Just 13 months into his career, Soufan helped investigate the August 1998 bombings of the U.S, embassies in Kenya and Tanzania that left 224 casualties. Later he was lead investigator in the USS Cole bombings.

It was Soufan who helped pull together evidence that linked the bombings to Osama bin Laden.
O'Neill called Soufan "a national treasure." The U.S. Department of Defense commended Special Agent Soufan "as an important weapon in the ongoing war on terrorism." He also received the FBI's highest honor, The FBI Director Award/Excellence in Investigation for his role in the East African Embassy bombings case.

During his FBI tenure, Soufan interrogated numerous terrorist suspects. He did it by getting to know them, talking about their families, their country, and religion. He's described his technique as a "mental poker game," where he systematically weakens their resistance with a carefully orchestrated barrage of circumstantial evidence and facts. "You attract more flies with sugar than vinegar," he's said often.

He was in the middle of interrogating Abu Zubadayah and getting good information, when the CIA contractors, without invitation, took over. Enhanced interrogation techniques were introduced.
Soufan resigned in 2005, partly in protest of the torture, partly just weary. He had spent years combating three forces: al-Qaeda, the CIA and the Bush administration.

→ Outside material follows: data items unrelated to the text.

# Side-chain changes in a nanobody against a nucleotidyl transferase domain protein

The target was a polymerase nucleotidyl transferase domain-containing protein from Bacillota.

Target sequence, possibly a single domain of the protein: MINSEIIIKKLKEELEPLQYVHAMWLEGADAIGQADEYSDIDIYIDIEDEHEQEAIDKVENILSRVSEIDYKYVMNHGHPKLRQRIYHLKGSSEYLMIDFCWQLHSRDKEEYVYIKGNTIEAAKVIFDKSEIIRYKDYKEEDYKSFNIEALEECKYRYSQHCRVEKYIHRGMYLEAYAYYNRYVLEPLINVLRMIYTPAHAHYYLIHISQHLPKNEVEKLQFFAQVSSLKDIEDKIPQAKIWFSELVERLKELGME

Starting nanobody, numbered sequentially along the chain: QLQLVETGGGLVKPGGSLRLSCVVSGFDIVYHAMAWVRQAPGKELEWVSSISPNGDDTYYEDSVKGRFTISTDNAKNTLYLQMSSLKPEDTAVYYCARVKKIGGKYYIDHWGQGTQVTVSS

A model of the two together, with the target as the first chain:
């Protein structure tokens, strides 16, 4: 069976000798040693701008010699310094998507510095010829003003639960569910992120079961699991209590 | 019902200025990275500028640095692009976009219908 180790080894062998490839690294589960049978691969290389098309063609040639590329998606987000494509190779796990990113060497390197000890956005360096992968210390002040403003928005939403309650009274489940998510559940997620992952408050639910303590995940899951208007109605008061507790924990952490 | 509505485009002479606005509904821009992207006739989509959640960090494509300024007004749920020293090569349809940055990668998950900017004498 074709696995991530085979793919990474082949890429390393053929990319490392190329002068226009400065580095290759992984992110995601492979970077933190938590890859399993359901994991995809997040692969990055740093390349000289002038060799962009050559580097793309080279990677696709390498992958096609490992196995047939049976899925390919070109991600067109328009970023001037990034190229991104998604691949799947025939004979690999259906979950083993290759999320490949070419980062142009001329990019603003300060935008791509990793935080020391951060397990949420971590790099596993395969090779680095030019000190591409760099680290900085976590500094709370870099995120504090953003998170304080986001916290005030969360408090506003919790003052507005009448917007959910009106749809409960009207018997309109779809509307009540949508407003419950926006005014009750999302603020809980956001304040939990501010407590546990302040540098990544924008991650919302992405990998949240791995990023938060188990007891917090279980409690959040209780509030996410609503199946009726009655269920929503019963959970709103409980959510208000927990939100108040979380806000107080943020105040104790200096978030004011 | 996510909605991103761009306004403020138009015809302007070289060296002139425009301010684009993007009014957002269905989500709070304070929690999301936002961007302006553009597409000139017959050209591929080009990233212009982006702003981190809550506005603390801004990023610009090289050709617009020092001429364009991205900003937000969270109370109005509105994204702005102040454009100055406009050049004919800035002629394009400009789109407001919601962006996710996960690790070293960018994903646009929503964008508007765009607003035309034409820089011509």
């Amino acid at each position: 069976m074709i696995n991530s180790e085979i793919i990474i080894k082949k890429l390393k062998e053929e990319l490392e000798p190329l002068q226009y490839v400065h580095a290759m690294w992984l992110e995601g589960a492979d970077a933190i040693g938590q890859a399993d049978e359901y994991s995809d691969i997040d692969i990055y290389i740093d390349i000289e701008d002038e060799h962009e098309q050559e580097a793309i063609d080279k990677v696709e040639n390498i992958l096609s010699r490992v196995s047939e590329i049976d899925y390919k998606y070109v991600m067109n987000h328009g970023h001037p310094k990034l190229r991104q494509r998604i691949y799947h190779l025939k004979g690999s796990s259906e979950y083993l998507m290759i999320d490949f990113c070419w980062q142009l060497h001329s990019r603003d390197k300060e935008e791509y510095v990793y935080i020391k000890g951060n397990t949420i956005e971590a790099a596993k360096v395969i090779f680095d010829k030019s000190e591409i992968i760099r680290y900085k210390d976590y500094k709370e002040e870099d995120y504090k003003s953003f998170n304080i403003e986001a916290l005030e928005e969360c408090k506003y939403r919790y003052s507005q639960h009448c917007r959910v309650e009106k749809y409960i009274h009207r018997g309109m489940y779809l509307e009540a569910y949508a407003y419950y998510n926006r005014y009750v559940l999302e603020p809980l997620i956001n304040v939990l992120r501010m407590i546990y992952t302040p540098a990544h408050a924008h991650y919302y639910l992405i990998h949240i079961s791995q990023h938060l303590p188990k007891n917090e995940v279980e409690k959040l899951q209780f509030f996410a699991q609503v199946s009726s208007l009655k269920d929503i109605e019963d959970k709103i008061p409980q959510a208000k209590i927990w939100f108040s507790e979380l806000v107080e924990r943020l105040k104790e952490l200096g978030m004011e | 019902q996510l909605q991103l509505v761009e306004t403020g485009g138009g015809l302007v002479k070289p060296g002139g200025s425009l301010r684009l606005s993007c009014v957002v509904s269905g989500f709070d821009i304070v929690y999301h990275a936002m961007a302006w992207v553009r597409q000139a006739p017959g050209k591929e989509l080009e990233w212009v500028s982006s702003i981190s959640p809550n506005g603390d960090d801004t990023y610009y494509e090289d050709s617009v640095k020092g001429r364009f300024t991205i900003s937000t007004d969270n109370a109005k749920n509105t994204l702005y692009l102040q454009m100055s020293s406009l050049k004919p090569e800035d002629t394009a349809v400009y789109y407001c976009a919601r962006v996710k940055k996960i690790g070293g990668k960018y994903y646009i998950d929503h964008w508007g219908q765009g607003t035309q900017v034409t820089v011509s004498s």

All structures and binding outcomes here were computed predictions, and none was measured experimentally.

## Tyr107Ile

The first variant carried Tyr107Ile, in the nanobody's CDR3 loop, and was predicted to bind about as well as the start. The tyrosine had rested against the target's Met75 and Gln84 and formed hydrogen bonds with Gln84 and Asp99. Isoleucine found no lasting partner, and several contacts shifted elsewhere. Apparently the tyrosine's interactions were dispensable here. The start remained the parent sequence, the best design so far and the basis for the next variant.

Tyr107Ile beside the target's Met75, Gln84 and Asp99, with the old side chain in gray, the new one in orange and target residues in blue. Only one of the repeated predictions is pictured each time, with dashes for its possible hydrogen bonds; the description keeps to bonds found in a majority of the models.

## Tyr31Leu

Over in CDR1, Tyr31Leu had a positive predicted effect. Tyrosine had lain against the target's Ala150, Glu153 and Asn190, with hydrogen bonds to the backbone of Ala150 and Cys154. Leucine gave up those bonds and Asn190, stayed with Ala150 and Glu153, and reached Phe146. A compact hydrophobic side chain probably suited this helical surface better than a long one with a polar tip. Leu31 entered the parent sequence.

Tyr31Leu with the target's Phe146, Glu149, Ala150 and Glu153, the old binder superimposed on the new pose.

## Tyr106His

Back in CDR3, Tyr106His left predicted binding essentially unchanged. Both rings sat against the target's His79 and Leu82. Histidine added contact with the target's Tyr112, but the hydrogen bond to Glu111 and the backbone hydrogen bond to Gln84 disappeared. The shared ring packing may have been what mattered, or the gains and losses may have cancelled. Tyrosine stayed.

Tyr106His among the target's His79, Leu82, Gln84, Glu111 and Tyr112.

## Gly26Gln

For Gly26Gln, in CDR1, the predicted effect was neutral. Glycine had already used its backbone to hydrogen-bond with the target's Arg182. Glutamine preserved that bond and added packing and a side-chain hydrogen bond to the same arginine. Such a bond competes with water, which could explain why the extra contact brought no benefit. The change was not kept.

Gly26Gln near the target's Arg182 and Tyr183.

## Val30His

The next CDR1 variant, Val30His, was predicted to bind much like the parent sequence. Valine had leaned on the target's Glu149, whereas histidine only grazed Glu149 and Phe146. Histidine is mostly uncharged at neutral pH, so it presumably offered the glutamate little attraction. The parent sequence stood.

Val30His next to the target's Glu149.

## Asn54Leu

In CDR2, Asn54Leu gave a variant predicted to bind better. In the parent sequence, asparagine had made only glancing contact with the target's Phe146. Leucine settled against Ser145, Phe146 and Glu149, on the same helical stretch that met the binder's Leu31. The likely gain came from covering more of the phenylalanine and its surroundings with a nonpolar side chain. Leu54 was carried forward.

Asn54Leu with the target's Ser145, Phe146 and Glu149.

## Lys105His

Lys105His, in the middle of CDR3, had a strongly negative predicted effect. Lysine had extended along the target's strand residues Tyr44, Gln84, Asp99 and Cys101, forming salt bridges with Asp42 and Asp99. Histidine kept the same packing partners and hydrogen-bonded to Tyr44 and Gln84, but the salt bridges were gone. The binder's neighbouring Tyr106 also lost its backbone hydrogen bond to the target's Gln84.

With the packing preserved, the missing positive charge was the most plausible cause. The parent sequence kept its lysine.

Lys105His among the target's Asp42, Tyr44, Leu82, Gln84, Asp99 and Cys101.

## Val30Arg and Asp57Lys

In 2008, Soufan formed the Soufan Group which "provides strategic security intelligence services to governments and multinational corporations. A year later he went public with his insistence that enhanced interrogation techniques are useless, inhumane, un-American, and play directly into our enemy's narrative and playbook. He was asked to testify on the Senate Judicial Committee hearing on torture, forcing the subject into the national dialogue. His 2011 book, The Black Banners, details his investigative work against Al Qaeda and furthers his calls to ban torture.

Soufan put his life on the line in several instances to protect America. Though his friend and boss John O'Neill died in the 9/11 attacks, Soufan set aside his feelings to interrogate terrorists with humanity. Then, with unwavering principles he took on the CIA. After President Bush defended the "new interrogation techniques," saying they were effective, Soufan publicly called him out on it.

Now, in the nasty wake of the Senate torture report, we should be considering a couple other things.

A Lebanese-American became one of this country's most important defenders and then, on his own -- as a private citizen -- took on the highest officials in the United States to fight for his beliefs in nonviolent interrogation.

For all the warts in our system, and for all the often brutal breaches of civility, we do still have a system that allows an Ali Soufan to exercise his freedom of speech and argue for his beliefs, even as he goes after the CIA and the White House itself.

The system isn't perfect. As we've seen in the Senate torture reports, it can become very unbalanced. But it is a system which, if it doesn't encourage the Ali Soufans, it at least allows them. And when these individuals who blend facts, courage with persistence are finally heard, we do have a system that can correct itself.

Checks, balances and self-corrections are what comprise the foundation of this country. Thankfully, we have people like Soufan who come along when needed and kick us in the foundation.